(Excerpts from a dataset)
_ _ _ _ _

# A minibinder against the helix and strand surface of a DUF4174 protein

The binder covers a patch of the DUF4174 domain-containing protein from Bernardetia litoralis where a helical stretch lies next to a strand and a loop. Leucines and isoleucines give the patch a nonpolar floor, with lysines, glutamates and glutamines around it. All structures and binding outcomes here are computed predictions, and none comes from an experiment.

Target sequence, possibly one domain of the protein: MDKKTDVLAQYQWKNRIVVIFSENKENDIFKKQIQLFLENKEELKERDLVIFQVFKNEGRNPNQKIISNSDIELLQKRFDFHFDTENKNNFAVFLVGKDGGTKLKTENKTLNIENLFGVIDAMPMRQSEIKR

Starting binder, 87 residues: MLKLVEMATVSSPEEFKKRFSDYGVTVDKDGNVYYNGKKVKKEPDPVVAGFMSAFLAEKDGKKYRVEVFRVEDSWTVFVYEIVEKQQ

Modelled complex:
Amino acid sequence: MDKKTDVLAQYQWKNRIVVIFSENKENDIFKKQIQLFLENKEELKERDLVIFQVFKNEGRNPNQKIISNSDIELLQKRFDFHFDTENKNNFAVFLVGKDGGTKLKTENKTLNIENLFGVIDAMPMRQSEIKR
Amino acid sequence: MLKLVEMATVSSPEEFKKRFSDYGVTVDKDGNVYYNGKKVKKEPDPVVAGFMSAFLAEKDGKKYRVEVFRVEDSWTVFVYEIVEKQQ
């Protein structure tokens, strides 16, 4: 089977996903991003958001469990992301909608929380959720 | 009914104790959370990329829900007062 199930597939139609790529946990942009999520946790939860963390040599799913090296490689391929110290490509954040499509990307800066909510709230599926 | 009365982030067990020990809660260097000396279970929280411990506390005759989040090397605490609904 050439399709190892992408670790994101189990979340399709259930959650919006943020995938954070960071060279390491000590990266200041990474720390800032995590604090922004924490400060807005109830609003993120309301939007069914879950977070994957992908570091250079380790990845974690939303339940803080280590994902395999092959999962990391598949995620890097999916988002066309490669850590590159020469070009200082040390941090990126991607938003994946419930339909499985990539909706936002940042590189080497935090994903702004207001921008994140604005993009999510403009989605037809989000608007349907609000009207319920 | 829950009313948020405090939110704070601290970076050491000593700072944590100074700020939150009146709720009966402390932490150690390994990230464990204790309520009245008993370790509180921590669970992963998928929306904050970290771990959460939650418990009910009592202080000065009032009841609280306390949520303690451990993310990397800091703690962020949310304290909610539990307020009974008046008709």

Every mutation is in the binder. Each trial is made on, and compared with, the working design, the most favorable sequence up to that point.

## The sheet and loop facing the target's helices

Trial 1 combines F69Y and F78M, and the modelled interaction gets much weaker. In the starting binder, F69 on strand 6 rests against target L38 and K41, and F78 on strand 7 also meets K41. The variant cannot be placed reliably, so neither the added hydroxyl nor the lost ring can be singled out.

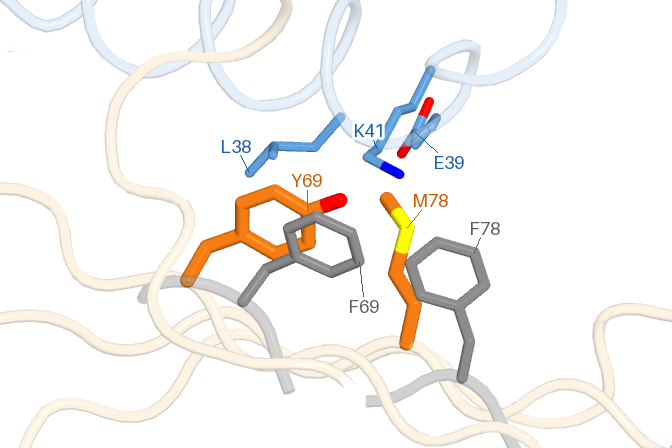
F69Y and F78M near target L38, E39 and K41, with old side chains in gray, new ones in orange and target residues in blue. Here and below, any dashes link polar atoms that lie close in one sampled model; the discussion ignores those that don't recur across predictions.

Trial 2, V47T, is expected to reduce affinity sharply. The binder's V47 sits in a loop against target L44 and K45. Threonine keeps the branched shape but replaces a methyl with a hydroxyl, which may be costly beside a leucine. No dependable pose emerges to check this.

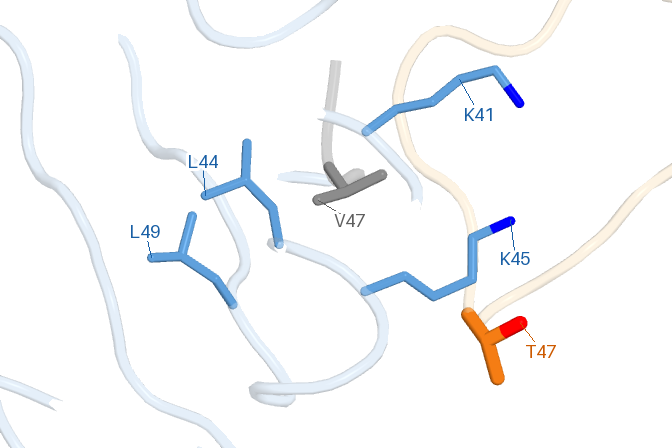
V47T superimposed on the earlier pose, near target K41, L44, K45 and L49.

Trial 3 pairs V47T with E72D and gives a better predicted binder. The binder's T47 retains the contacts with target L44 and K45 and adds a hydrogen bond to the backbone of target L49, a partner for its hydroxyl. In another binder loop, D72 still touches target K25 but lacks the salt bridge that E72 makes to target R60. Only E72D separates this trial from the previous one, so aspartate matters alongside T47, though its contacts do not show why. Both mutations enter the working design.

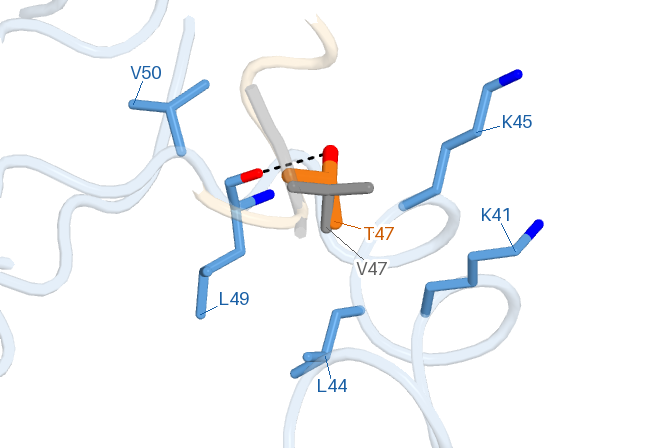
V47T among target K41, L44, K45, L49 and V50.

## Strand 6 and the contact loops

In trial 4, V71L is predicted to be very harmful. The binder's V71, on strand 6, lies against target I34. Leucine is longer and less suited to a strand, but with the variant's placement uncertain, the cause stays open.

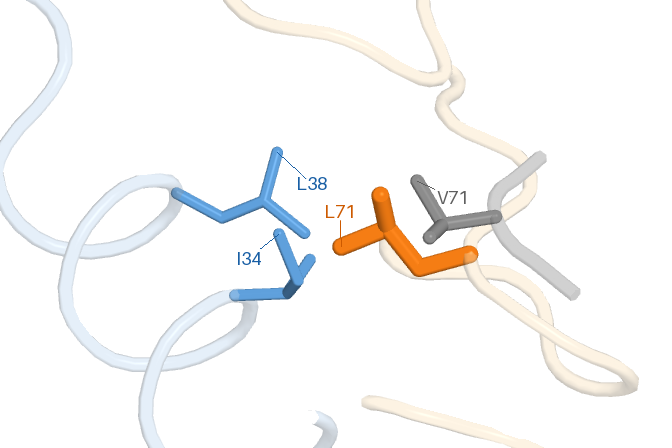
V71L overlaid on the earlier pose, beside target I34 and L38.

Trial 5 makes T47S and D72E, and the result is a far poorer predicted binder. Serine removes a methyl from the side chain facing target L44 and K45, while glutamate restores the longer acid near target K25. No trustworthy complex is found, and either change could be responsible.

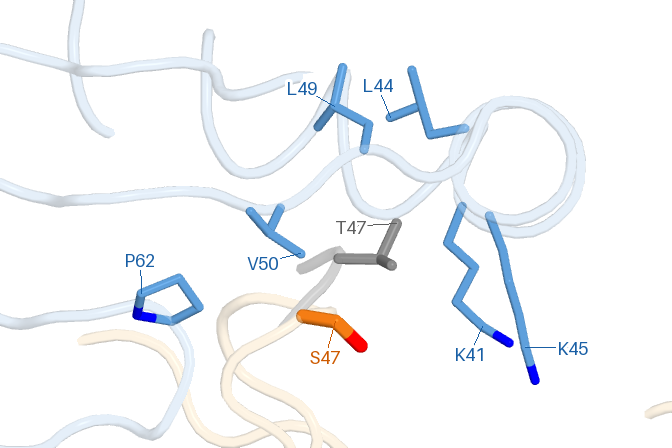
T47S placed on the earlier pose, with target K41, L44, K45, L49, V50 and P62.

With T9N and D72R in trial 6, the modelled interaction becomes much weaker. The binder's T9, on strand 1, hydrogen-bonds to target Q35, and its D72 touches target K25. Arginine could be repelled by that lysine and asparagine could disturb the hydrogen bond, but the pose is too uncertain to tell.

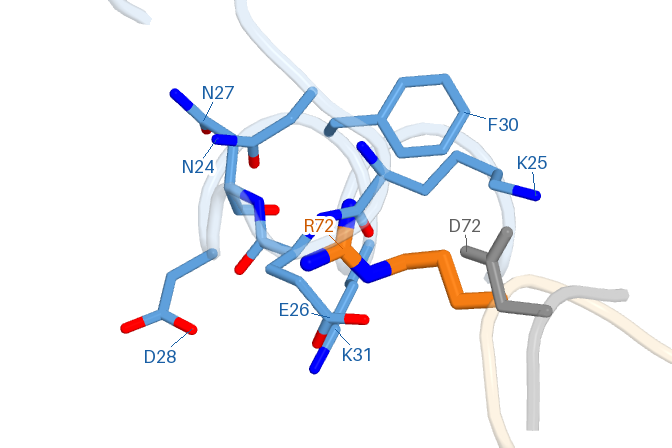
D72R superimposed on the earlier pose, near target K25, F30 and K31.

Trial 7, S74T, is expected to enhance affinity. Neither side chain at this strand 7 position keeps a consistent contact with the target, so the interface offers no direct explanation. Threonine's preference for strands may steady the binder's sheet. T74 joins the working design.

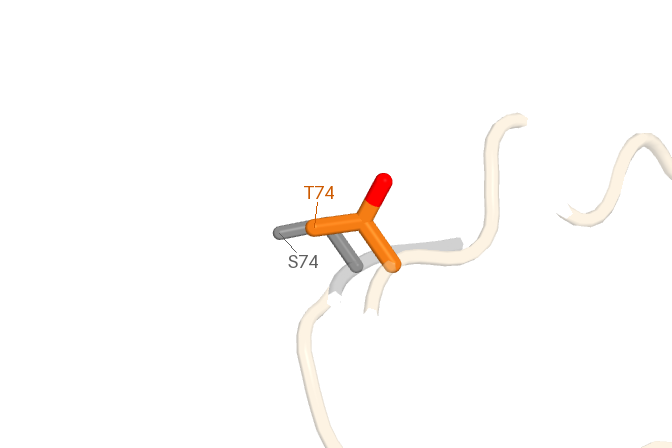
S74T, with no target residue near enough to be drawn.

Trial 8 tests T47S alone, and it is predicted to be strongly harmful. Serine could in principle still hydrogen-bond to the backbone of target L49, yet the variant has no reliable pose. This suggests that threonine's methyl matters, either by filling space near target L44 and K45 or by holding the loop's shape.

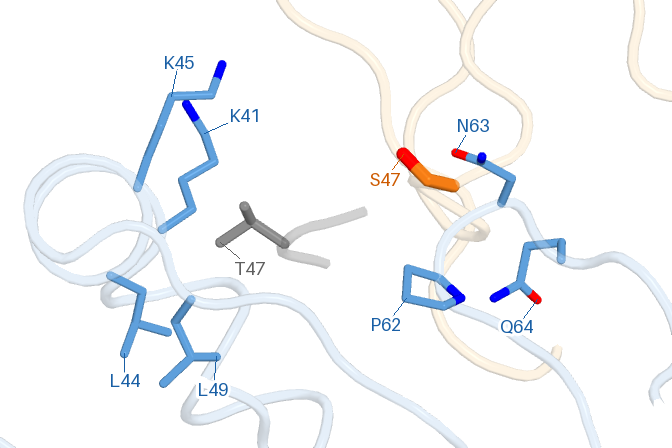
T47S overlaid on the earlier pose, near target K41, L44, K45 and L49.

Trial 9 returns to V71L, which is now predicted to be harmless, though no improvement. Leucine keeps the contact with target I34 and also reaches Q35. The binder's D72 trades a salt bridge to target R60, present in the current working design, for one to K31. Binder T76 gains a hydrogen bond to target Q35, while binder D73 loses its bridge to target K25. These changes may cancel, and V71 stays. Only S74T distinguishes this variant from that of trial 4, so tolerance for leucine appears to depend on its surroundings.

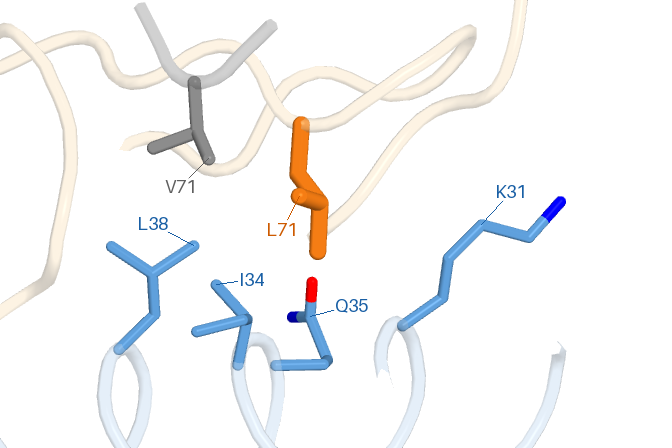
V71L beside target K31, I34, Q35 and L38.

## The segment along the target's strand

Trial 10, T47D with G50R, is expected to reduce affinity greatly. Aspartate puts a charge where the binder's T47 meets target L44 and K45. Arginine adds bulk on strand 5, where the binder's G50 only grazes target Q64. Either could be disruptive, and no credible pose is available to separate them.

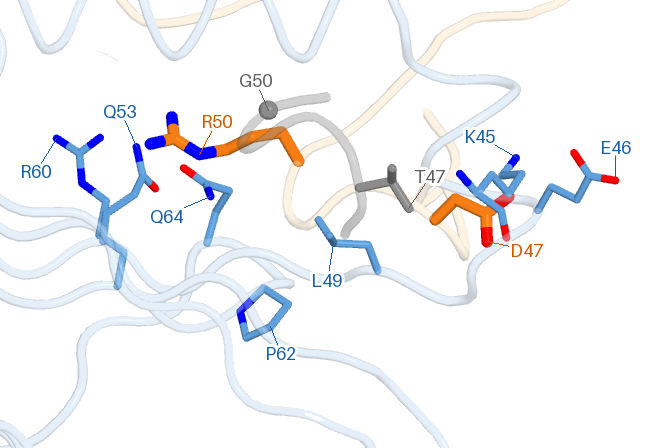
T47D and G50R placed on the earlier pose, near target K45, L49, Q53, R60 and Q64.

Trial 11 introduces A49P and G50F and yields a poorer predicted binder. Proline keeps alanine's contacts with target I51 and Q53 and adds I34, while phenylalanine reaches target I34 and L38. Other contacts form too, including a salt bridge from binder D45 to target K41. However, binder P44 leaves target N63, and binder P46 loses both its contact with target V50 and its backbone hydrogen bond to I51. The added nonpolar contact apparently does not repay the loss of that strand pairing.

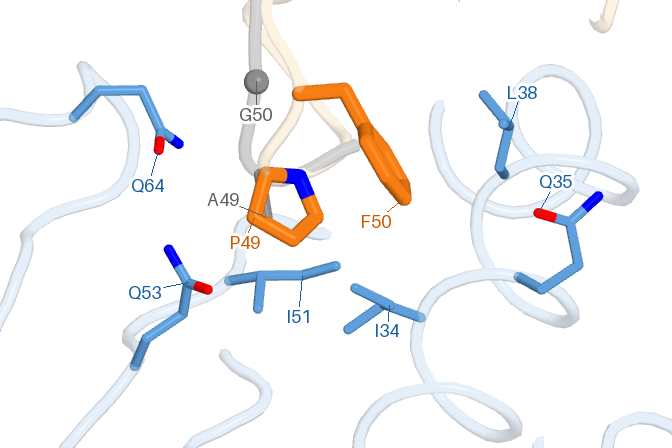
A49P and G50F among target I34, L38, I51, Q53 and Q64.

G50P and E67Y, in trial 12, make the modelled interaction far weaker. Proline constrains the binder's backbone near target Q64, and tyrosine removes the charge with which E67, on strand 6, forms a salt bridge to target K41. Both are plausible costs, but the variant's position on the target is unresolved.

_ _ _ _ _

Start at the first line of the entries and stop at the line with "Starting binder, 87". Retype each of those lines exactly, both ends included.

# A minibinder against the helix and strand surface of a DUF4174 protein

The binder covers a patch of the DUF4174 domain-containing protein from Bernardetia litoralis where a helical stretch lies next to a strand and a loop. Leucines and isoleucines give the patch a nonpolar floor, with lysines, glutamates and glutamines around it. All structures and binding outcomes here are computed predictions, and none comes from an experiment.

Target sequence, possibly one domain of the protein: MDKKTDVLAQYQWKNRIVVIFSENKENDIFKKQIQLFLENKEELKERDLVIFQVFKNEGRNPNQKIISNSDIELLQKRFDFHFDTENKNNFAVFLVGKDGGTKLKTENKTLNIENLFGVIDAMPMRQSEIKR

Starting binder, 87 residues: MLKLVEMATVSSPEEFKKRFSDYGVTVDKDGNVYYNGKKVKKEPDPVVAGFMSAFLAEKDGKKYRVEVFRVEDSWTVFVYEIVEKQQ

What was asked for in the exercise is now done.